Task directions :: From the entries below, retype only the lines from the one with "Y78E with target Lys54, Arg69 and Ser80." through the one with "Student: What happens", exactly as written.

Input for this task ::

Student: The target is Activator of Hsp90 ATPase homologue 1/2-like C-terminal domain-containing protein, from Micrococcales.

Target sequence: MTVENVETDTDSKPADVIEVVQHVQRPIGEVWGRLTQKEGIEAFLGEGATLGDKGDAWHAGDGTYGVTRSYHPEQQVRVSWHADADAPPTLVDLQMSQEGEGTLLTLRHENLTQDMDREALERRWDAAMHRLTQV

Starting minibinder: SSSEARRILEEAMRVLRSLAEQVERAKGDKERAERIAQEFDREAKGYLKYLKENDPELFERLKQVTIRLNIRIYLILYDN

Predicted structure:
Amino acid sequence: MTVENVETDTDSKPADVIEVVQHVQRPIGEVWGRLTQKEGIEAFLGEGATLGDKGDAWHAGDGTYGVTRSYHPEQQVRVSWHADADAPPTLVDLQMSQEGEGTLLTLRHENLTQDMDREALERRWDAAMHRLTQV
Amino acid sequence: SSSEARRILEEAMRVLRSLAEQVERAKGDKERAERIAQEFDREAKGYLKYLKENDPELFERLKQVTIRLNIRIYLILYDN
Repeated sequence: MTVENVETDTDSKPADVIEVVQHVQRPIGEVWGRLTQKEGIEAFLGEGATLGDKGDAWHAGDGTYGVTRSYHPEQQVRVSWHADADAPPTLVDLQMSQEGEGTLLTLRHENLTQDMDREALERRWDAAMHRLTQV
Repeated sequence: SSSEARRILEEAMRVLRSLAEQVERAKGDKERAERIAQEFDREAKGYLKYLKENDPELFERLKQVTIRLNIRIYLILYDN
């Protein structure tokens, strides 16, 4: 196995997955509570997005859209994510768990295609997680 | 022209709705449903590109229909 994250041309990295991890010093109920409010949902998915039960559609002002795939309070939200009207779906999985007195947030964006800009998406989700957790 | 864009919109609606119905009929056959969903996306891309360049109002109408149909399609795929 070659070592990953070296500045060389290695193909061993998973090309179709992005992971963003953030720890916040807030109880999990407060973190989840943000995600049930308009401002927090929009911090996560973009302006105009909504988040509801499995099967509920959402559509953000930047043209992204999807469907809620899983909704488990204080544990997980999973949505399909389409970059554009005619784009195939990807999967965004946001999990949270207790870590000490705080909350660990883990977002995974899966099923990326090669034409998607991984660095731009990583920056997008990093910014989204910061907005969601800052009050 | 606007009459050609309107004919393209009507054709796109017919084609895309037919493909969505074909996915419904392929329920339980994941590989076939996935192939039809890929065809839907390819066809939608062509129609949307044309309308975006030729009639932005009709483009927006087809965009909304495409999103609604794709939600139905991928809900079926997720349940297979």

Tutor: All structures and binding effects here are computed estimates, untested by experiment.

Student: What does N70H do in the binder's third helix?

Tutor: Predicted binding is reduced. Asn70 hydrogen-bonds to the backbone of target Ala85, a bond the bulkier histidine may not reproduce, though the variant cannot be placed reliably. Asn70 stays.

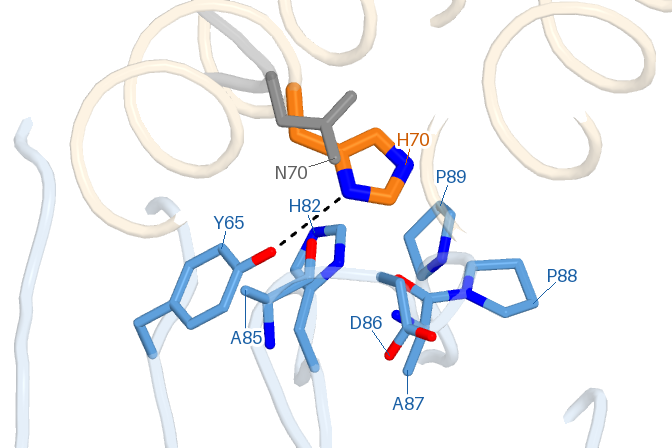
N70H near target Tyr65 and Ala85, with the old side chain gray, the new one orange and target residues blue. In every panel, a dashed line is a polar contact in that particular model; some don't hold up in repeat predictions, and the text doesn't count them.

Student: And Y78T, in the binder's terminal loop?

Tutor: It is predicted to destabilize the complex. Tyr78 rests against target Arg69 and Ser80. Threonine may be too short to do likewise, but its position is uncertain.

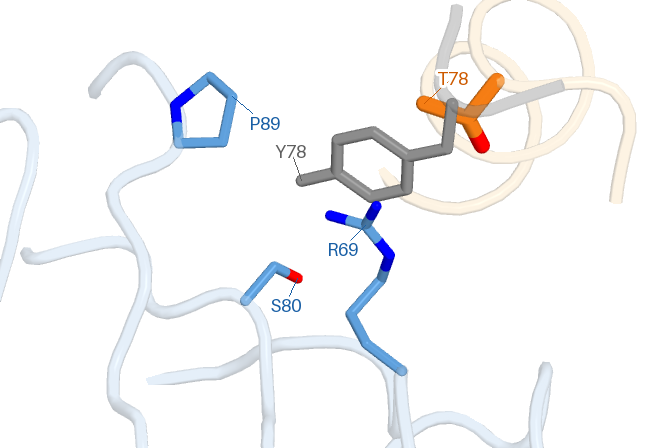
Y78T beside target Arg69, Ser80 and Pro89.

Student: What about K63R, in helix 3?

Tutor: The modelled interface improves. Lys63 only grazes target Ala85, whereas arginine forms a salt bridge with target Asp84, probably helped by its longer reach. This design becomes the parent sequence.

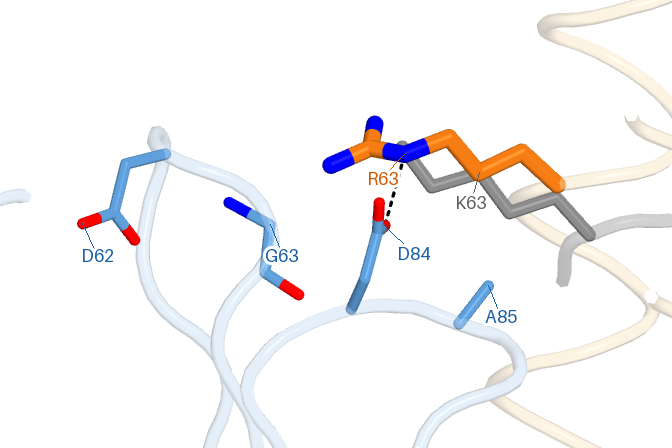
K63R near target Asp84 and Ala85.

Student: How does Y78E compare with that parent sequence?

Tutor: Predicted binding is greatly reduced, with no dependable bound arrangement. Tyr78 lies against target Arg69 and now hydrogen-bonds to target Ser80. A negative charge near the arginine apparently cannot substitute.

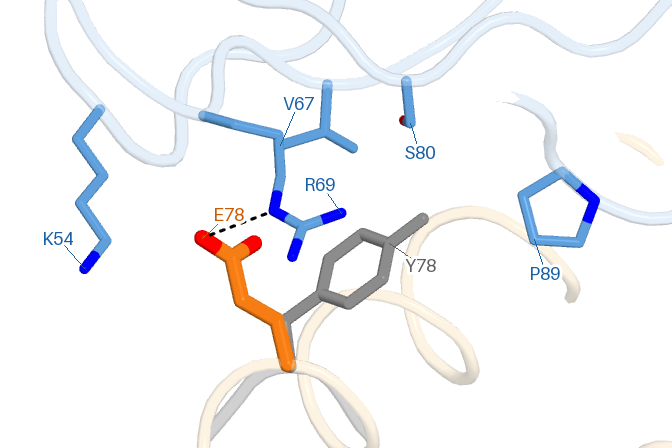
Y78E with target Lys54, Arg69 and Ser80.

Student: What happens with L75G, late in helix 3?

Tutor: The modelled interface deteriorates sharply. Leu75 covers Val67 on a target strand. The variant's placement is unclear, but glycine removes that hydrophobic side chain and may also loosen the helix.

Response to the task ::
Y78E with target Lys54, Arg69 and Ser80.

Student: What happens with L75G, late in helix 3?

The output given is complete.